HCV/HIV Coinfection: unanswered questions!! We also discussed the mounting and disturbing concerns about coinfection. There is a very small data set from a few studies of selected populations showing that individuals with coinfection responded as well to interferon+ribivarin as individuals infected only with HCV. Much more data from well defined studies are needed to truely assess this question. Further, the universe of coinfected individuals is comprised of a very diverse group. For example, some individuals have had HIV for 15 years and have had a CD4 nadir of <100 CD4s. Others have had HIV for less time and have much higher CD4s. These different patient groups may respond differently to HCV therapy. Individuals with low CD4 nadirs may not respond as well to HCV therapy despite increasing their CD4 counts to above 200 or even 500. Cirrhosis can develop despite HAART resulting in having <50 copies HIV RNA and >1000 CD4s.

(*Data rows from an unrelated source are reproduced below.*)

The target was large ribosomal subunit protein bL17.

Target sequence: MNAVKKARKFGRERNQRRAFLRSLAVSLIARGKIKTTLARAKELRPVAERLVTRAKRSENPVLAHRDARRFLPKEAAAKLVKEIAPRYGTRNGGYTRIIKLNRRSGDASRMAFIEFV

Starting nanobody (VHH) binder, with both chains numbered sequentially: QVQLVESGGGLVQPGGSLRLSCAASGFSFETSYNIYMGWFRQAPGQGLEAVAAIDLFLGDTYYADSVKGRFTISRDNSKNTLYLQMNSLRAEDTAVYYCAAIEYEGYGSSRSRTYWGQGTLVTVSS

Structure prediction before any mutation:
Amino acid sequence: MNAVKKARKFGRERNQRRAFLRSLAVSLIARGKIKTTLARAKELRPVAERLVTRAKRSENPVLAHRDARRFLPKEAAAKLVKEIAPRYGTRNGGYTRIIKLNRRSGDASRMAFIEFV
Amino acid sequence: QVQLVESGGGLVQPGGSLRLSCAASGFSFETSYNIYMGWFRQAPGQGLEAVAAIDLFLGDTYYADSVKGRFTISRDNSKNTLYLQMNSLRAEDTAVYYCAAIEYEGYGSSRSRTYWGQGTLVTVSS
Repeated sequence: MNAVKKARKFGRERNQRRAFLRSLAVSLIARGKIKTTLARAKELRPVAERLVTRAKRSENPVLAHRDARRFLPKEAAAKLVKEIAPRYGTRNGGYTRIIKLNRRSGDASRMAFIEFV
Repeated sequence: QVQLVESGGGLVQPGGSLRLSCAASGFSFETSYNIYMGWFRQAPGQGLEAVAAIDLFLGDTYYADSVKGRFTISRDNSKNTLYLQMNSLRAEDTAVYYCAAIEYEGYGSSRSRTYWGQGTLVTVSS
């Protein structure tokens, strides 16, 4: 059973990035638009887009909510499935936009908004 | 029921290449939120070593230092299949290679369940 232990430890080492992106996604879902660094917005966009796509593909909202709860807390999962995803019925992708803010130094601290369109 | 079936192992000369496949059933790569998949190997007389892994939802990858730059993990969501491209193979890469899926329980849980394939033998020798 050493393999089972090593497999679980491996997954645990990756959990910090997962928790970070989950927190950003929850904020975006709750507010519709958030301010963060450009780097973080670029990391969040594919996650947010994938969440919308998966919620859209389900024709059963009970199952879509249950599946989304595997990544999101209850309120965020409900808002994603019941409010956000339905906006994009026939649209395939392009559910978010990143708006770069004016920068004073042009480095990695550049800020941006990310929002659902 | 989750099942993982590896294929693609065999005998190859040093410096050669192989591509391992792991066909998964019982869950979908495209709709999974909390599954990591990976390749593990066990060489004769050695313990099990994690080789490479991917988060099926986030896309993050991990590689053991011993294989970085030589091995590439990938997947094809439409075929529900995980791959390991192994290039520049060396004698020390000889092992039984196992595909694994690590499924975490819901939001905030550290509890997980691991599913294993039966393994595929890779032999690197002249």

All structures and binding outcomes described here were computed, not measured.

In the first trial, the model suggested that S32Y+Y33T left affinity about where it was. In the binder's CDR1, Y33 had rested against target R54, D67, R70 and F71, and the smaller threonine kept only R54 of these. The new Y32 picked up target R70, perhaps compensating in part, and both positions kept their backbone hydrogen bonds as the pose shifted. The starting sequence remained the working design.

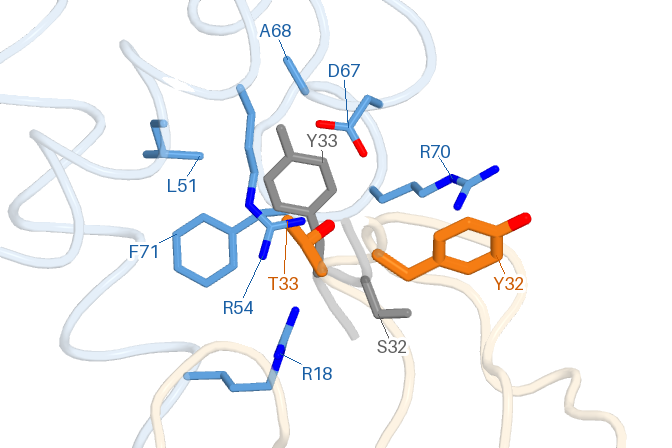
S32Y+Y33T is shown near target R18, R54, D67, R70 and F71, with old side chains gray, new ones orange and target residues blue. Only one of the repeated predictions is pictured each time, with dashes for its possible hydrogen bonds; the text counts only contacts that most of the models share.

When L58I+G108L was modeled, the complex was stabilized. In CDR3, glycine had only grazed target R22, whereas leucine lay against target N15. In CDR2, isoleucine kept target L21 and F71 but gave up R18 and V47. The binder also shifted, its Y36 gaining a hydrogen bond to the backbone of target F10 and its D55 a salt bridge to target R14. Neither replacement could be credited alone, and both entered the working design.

Studies suggest that individuals infected with HCV alone with a strong CD8-cell or lymphocyte proliferate response to HCV antigen may respond better to HCV and HCV therapy. But, will individuals with coinfection have less of an ability to mount a CD8 response due to HIV, despite HAART? Is it advisable to start HCV therapy when CD4s are >500 or >800? The best opportunity for HCV "eradication" may be if a person starts HCV therapy when their CD4s are very high. It's possible that HCV treatment may be much less likely to achieve undetectable HCV RNA if started when the CD4 nadir is very low (<100).

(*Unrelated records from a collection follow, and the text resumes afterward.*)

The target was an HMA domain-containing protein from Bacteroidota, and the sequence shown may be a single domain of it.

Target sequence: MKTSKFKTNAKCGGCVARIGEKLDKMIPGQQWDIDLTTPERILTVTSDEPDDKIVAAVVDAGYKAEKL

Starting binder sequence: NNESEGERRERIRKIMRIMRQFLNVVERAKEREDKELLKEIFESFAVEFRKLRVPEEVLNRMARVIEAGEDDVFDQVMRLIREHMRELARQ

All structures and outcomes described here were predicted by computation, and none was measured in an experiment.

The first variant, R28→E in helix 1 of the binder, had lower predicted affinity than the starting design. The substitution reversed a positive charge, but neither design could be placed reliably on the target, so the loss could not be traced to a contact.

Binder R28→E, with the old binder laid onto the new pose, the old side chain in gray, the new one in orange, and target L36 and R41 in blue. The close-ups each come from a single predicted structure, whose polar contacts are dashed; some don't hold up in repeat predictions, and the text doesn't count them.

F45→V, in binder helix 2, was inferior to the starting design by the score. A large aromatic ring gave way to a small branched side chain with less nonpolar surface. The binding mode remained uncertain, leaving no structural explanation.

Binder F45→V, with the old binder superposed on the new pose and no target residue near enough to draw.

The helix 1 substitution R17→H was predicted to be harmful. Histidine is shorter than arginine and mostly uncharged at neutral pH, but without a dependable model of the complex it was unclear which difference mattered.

How does triple coinfection including HBV affect response to HCV therapy? This needs study.
There is one small study (Benhamou Y et al. Liver fibrosis progression in HIV and hepatitis C virus coinfected patients. Hepatology 1999 Oct; 30: 1054-8) showing that individuals in that study who had above 200 CD4s could respond well to HCV therapy. This study suggests certain baseline thoughts from which to design further studies but cannot be used to form conclusions. This single study does not adequately answer the question of the response by individuals with low CD4 nadir (<100). Does HAART induce liver damage in HCV infected person? This is a remaining question that needs to be balanced by the data from the French study suggesting some coinfected individuals will respond well to HCV therapy.

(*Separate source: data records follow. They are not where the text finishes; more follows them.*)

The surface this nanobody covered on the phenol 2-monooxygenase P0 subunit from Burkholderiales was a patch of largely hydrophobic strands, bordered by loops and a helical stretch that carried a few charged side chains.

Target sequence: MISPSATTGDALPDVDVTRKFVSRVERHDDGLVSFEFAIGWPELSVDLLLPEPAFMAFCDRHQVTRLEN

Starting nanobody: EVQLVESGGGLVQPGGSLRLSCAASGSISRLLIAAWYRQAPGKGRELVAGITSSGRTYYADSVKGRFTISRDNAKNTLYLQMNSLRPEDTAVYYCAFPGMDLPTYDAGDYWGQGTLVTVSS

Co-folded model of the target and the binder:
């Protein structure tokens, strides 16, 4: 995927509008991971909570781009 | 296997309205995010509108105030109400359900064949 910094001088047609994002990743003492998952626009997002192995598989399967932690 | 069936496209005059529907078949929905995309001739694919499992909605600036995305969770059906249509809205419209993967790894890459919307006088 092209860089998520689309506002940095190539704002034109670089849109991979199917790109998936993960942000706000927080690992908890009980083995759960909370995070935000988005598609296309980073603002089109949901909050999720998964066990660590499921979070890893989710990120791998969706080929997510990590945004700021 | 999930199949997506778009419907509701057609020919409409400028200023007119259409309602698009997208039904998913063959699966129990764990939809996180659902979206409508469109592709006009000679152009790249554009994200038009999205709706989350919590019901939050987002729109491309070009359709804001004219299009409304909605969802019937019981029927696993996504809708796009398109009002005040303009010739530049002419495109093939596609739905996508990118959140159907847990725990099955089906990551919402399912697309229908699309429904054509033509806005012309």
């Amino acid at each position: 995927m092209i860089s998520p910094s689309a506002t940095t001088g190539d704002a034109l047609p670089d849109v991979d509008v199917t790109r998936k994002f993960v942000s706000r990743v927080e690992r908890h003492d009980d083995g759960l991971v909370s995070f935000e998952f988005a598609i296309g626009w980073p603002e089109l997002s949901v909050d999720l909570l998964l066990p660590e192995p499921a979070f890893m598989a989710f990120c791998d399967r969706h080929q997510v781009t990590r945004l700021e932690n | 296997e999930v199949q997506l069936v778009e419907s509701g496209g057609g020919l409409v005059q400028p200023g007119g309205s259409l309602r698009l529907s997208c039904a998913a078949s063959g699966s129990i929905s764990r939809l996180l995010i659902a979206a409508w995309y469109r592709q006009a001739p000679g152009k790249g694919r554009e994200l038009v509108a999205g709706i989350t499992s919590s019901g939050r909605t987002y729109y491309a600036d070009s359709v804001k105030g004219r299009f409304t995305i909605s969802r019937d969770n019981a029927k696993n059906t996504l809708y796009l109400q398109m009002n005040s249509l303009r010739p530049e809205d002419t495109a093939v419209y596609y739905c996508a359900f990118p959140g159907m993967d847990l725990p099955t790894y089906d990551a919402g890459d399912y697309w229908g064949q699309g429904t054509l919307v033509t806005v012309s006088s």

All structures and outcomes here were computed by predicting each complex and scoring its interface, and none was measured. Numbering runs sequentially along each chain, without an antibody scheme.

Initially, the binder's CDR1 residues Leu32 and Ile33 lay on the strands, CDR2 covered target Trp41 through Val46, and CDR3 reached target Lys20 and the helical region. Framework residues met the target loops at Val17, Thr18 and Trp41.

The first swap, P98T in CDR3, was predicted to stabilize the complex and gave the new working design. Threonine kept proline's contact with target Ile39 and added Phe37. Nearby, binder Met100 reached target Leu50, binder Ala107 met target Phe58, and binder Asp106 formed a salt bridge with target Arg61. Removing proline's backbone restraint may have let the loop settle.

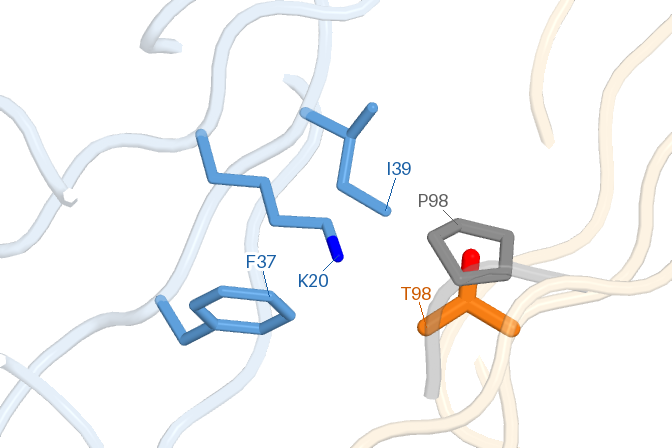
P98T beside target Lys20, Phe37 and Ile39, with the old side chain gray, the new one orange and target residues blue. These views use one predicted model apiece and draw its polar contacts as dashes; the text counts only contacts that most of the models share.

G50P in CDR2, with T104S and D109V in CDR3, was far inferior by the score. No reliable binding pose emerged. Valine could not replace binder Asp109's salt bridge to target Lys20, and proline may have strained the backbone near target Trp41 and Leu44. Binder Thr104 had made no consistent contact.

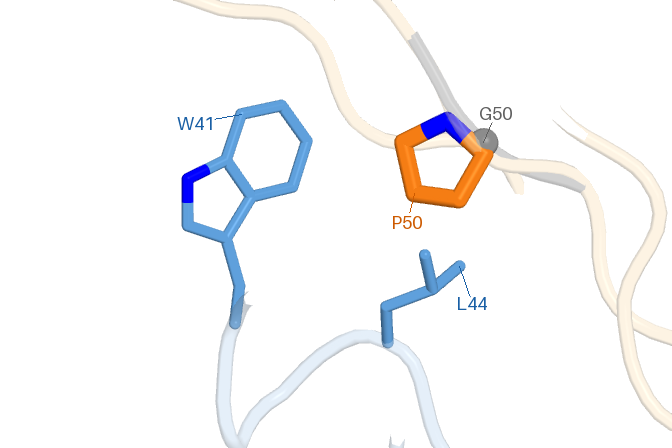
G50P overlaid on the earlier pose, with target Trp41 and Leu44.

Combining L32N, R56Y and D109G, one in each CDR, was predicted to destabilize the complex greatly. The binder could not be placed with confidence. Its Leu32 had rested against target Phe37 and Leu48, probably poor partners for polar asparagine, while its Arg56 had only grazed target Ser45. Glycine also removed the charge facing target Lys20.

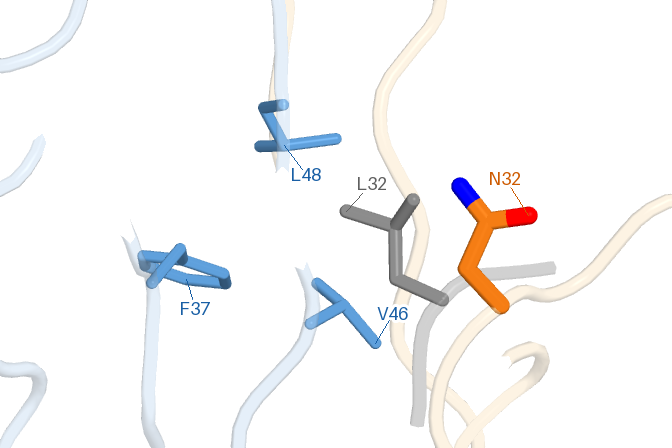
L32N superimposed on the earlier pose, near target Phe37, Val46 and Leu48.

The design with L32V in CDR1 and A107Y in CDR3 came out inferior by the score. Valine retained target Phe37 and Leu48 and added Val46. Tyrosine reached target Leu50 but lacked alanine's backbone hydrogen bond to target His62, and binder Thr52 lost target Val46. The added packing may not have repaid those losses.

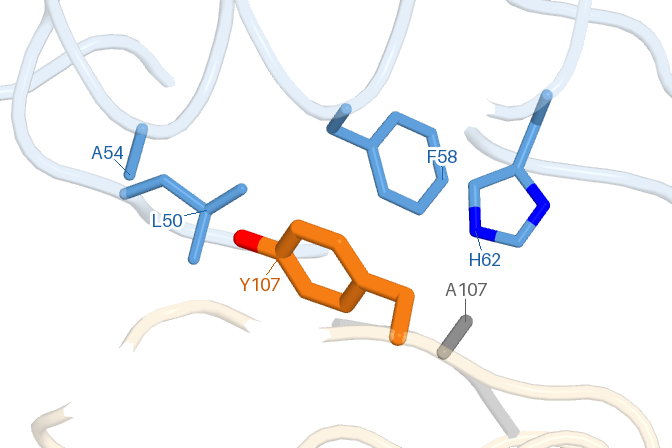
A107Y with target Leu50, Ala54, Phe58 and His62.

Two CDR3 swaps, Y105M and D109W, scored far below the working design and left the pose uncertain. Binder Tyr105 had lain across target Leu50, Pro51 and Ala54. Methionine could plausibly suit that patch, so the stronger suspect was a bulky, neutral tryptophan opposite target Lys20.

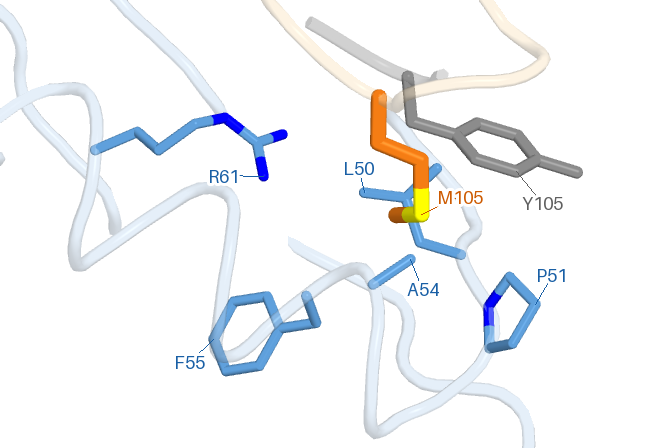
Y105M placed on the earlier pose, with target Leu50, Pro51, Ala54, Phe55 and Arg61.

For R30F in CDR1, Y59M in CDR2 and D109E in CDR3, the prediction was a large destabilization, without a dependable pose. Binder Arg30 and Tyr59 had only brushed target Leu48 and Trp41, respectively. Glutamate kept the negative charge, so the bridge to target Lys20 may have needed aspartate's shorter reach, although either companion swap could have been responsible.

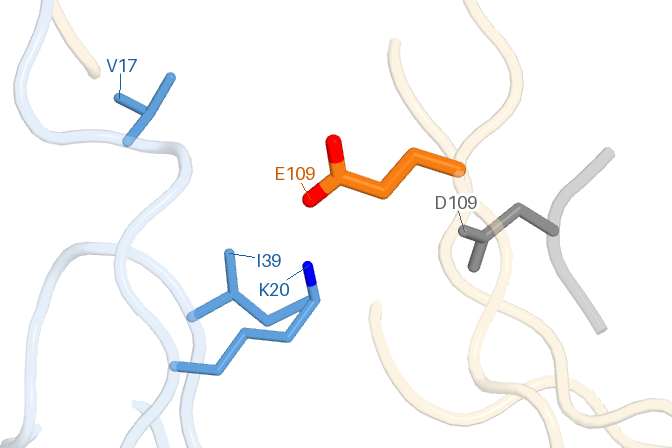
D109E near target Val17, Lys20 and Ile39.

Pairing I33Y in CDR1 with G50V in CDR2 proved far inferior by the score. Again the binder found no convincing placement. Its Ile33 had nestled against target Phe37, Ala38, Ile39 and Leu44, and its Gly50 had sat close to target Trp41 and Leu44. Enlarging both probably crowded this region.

A few studies suggest that in coinfected individuals HCV progression may be quicker and may in some instances progress very quickly. This suggests a person might want to consider HCV therapy prior to HIV therapy under certain circumstances. If a person has unstable HIV, low CD4s and/or high viral load, it may be more important to treat HIV first. If LFTs flare up after starting HAART, intervention may be required. The intervention could be simultaneous interferon treatment or stopping HAART and starting HCV therapy.
If a coinfected person cannot achieve undetectable HCV RNA, can they improve liver inflammation and slow fibrosis progression with continuing HCV treatment? Continuing therapy after inadequate or no viral load response is called maintenance therapy. Maintenance therapy is considered by many doctors for individuals who don't achieve sustained virologic response to interferon+ribivarin therapy. Studies suggest interferon has ant-fibrotoc affects despit virologoc non-response, which may sustain improved inflammation & fibrosis and buy time until new drugs are available. Two studies in individuals with HCV alone are starting up to answer this question. Will these studies answer questions for coinfected individuals? Should maintenance therapy consist of interferon or interferon+ribivarin? What dose of interferon should be used. These are unanswered questions.